My research looks at how reason has been imagined in Western political thought, and how images of reason change over time. Works in progress include:
Claiming the World: Bourgeois Freedom and the Problem of Imagination (book project)
It is frequently said that the Enlightenment was the age of reason; but in the two centuries before the Enlightenment, political thinkers were much more interested in imagination. Claiming the World makes an argument about contemporary political thinking by telling a new story about its European early modern past. The argument is that the idea of reason as separate from, and often opposed to, the imagination is a fiction which has outlived its usefulness, and that imagination should be recovered as a central object of political-theoretical inquiry in the present. I build this argument by telling a new story about the development of bourgeois freedom as a process of wrestling with the powerful but unpredictable force of imagination amidst the rise of commercial society, a process whose stakes were the very boundaries of the “self” and the self’s sphere of proper control. Across the book, I show how a series of politically motivated visions of free selfhood produced successive transformations in how the relationship between imagination and reason has been understood. Specialists in early modern thought, and scholars in particular of Montaigne, Hobbes, Rousseau, and Kant, will find new readings that shed light on the imaginative roots of modern democracy and liberalism, while also finding resources in the book for analyzing the enduring contradictions of bourgeois freedom in the present.

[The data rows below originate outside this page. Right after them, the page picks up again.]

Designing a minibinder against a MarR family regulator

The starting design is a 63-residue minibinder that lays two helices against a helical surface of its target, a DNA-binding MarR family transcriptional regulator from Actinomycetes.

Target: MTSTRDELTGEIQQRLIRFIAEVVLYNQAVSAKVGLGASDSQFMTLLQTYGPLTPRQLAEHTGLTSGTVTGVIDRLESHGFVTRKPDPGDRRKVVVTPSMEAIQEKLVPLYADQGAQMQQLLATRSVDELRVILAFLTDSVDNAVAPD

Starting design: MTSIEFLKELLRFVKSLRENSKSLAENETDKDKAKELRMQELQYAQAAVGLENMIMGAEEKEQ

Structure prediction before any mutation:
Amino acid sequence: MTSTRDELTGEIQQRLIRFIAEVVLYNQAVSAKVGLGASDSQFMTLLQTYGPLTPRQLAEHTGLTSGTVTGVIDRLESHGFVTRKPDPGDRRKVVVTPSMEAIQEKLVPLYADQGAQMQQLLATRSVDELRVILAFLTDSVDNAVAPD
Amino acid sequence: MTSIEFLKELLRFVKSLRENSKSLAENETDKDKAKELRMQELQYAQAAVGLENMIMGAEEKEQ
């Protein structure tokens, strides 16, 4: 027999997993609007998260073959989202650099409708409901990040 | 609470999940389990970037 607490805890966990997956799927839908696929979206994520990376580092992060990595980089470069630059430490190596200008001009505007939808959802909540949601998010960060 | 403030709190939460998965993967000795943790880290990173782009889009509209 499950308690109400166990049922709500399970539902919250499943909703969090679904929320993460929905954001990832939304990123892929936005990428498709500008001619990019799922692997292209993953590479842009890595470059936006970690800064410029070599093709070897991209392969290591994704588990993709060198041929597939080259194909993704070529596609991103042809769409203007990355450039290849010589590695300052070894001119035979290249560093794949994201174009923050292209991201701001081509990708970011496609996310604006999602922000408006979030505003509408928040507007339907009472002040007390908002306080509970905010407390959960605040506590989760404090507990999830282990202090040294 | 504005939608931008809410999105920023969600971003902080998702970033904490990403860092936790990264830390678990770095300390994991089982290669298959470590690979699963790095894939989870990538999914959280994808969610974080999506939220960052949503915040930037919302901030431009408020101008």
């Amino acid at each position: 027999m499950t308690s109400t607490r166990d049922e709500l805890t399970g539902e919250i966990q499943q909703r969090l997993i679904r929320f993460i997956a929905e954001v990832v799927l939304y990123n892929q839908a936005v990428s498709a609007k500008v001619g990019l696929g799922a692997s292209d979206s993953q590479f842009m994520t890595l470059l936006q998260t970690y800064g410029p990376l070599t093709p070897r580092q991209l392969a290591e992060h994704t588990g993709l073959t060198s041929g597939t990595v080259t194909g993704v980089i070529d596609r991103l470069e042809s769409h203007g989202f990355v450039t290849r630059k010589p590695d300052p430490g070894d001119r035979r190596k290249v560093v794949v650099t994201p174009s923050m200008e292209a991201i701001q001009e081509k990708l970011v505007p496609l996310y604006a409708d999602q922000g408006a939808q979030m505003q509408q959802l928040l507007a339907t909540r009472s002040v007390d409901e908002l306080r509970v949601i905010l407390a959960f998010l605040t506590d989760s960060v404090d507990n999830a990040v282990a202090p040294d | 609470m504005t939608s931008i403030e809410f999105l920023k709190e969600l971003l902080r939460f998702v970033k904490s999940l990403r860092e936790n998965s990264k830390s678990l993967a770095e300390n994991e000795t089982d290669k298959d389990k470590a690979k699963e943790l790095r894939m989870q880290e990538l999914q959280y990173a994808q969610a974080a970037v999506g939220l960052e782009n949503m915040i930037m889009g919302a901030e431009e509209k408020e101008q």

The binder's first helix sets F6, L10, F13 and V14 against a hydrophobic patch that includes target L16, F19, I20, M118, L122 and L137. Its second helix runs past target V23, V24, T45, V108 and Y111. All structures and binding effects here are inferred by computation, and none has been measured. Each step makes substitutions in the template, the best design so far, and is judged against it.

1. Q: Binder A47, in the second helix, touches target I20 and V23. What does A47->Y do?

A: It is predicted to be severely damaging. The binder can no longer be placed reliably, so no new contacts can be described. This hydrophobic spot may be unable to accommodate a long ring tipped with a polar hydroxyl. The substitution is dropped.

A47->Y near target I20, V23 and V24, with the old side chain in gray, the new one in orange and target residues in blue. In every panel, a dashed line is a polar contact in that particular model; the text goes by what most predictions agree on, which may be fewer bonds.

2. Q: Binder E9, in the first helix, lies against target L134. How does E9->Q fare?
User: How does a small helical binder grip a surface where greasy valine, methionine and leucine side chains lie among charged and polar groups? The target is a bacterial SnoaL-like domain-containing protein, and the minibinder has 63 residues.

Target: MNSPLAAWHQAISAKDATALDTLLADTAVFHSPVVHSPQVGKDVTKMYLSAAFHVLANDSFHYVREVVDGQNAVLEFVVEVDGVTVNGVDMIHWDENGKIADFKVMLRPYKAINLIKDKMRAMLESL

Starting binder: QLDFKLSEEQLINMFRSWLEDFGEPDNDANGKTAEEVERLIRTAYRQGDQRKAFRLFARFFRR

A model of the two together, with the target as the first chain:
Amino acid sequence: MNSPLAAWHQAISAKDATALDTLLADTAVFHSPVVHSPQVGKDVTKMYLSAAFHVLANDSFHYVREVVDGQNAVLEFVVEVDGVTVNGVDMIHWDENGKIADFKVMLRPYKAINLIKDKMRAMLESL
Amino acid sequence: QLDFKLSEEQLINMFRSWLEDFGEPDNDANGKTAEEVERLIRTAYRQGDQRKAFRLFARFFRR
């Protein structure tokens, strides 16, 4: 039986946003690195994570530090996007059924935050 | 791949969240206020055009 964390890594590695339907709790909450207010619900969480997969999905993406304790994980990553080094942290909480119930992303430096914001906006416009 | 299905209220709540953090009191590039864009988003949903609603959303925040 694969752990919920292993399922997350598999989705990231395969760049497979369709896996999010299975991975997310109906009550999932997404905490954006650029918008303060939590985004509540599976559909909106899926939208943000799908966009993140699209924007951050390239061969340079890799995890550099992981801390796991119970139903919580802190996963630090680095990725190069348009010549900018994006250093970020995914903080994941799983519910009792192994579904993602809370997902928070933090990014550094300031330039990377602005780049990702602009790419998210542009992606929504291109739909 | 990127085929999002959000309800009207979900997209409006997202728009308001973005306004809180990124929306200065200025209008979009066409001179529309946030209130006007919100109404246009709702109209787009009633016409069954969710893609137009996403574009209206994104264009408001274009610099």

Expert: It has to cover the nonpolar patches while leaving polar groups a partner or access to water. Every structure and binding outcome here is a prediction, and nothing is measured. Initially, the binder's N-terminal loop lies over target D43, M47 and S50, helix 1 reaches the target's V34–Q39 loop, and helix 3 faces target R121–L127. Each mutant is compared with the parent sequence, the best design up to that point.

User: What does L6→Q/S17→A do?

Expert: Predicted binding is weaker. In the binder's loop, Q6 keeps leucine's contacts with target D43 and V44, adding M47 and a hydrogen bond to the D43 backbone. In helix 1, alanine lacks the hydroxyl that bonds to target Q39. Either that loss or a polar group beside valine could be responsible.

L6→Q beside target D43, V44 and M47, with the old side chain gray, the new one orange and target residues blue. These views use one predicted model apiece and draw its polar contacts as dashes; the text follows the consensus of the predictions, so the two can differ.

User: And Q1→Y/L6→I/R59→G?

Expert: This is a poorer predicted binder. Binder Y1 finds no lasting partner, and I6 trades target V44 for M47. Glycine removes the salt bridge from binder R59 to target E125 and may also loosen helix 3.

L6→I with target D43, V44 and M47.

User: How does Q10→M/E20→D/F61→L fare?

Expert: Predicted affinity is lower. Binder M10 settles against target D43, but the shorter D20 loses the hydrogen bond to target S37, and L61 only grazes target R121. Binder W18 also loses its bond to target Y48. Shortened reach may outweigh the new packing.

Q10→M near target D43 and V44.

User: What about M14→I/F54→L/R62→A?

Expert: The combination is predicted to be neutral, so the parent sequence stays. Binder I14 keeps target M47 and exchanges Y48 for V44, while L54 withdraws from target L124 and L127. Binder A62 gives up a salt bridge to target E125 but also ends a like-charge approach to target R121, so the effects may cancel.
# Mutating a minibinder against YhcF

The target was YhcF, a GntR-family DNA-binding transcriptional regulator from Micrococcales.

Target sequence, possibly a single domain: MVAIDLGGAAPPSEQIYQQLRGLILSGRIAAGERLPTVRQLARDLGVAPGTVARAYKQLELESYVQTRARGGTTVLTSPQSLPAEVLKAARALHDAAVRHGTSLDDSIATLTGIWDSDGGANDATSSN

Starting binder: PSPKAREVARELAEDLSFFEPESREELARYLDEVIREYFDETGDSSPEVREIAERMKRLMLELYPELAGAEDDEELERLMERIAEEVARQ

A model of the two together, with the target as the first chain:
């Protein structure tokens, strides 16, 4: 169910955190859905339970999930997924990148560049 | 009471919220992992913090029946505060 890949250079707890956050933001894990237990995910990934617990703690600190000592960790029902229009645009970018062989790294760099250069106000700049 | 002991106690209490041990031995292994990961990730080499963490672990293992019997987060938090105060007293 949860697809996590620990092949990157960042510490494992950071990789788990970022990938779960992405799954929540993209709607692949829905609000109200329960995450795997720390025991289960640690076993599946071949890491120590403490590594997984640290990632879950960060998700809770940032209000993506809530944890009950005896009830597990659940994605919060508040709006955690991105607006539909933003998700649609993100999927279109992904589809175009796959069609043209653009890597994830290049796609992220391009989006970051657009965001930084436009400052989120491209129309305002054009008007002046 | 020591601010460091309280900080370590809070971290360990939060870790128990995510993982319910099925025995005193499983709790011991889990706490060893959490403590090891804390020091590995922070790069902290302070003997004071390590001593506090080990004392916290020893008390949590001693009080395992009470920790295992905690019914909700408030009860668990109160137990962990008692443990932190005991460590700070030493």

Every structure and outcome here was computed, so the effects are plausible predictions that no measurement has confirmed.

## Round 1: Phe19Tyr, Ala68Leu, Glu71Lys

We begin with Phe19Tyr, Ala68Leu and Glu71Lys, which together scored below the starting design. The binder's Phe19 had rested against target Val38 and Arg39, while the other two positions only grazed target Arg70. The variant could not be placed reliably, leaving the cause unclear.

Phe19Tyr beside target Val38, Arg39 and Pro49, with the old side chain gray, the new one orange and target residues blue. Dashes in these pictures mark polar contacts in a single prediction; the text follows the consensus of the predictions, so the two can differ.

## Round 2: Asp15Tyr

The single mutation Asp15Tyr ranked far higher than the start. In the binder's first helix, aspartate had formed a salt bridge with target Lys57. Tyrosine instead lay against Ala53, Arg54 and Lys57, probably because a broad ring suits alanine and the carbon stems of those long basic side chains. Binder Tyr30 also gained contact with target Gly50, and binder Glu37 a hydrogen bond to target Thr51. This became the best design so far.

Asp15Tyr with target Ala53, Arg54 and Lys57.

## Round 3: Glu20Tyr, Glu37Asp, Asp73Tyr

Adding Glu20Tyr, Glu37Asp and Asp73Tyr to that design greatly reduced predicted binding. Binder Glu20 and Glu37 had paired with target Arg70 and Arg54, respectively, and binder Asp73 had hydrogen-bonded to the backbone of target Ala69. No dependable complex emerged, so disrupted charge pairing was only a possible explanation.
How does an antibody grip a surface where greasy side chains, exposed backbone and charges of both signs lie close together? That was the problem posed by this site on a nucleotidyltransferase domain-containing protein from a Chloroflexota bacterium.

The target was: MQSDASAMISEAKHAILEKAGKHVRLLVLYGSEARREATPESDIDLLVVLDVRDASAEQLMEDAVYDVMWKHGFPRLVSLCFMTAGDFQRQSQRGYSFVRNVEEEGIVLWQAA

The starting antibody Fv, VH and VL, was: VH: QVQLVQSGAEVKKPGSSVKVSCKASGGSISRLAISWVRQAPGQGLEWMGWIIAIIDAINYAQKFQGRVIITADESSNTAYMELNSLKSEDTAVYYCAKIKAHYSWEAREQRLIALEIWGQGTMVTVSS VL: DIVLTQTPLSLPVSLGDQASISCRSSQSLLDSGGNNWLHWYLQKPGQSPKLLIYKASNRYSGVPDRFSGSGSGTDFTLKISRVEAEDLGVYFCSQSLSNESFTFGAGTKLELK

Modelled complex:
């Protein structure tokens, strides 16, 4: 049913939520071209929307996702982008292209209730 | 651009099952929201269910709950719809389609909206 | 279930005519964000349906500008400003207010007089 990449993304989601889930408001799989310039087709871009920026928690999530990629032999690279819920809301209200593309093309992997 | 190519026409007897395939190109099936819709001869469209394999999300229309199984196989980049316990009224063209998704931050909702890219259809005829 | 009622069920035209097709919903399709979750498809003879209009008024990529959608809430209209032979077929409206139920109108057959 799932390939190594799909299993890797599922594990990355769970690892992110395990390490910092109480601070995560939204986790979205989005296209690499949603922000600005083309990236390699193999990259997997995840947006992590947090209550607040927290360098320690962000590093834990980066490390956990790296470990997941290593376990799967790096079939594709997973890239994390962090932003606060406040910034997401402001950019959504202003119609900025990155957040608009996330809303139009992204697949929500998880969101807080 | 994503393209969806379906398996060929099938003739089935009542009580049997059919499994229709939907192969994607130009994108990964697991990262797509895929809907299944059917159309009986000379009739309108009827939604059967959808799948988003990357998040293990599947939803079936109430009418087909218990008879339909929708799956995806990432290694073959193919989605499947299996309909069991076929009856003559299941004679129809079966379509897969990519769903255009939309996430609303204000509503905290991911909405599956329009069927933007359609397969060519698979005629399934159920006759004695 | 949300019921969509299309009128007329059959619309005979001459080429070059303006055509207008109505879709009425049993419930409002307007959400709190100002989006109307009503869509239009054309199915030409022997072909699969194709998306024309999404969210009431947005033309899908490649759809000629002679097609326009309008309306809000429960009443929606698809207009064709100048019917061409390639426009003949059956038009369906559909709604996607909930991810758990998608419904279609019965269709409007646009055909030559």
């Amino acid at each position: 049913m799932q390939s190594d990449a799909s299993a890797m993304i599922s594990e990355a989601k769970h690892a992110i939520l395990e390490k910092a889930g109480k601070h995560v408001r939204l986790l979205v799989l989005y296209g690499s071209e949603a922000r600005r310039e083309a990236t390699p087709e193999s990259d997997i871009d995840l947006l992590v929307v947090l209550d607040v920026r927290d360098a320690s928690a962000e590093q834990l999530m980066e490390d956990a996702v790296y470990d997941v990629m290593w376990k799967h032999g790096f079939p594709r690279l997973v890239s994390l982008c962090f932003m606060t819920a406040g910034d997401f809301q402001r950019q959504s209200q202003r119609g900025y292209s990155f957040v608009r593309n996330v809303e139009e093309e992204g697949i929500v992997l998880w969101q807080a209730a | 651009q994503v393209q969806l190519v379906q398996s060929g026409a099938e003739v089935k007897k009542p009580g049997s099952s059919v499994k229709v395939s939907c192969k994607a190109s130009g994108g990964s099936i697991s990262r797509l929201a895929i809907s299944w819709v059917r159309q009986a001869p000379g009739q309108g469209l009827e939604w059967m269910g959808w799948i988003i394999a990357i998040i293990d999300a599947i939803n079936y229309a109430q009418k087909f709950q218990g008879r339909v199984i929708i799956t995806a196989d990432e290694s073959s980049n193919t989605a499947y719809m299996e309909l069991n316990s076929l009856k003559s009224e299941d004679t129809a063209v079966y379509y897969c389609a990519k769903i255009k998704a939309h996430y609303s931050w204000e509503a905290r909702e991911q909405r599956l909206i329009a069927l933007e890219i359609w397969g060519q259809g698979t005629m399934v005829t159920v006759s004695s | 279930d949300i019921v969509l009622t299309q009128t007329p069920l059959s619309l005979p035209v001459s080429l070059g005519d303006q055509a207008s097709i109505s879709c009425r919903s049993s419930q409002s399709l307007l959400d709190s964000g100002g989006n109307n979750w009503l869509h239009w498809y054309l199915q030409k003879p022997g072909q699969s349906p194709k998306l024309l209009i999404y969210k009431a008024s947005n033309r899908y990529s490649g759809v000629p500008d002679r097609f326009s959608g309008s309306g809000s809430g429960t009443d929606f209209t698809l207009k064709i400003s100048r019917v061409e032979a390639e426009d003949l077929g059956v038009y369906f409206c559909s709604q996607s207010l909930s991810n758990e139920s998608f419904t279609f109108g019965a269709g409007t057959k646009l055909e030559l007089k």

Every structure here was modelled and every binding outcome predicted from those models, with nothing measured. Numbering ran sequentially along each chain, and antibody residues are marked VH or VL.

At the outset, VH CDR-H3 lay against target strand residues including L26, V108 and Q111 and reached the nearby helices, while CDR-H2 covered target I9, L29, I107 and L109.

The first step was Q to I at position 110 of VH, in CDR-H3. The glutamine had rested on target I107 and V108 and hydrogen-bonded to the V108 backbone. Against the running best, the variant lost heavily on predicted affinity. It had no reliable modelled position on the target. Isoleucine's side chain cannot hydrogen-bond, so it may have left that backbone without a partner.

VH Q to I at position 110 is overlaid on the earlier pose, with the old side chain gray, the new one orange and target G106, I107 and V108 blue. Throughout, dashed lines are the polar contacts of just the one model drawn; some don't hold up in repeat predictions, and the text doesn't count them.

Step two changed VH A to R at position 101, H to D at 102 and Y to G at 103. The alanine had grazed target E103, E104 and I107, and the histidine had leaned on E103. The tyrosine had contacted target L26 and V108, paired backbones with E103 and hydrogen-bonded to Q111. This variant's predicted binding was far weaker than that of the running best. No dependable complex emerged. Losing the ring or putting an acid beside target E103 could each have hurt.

“From Natural Rights to the Nature of Rights: On Rousseau’s Theory of Property” (article)
What is the “nature” of the right to private property? Rousseau offers a surprising response. Where the dominant, Lockean imaginary of natural property rights takes their original, pre-political givenness within human reason as grounding for their inviolability, Rousseau asserts that “nature” itself provides a critical and normative standard for evaluating legal property rights. In this article, I analyze Rousseau’s various models of nature in order to reveal the distinctive way in which nature operates as a normative standard across his work, uniting what otherwise might seem like disparate and contradictory arguments about property rights into a coherent account. I argue that private property is not a natural right for Rousseau; instead, it is a right that must be made natural.
You can find a presentation and discussion of this paper here: https://www.youtube.com/watch?v=EaC5HxGpUZQ
“Marx and the Problem of Advertising” (article) (with Matthew Shafer)
Why didn’t Marx write about advertising? While not a few Marxian theorists have attempted to account for advertising’s role in the later development of capitalism, Marx’s own inattention to this economic form has only rarely been recognized as the genuine puzzle that it is. In this essay we examine the role of advertising in Marx’s own time and his strange silence about it in his work. We demonstrate that prevailing Marxian accounts of advertising’s development not only fail to explain its absence from Capital but also underplay its significance for capitalist dynamics today. Yet we argue as well that Marx’s own concepts can in fact clarify fundamental aspects of how advertising functions in our time, as in his—but only if those concepts are turned against his own apparent view about how advertising should be understood.
The image on this page is the frontispiece from William Blake’s The Book of Los (1795) from The British Museum online collection.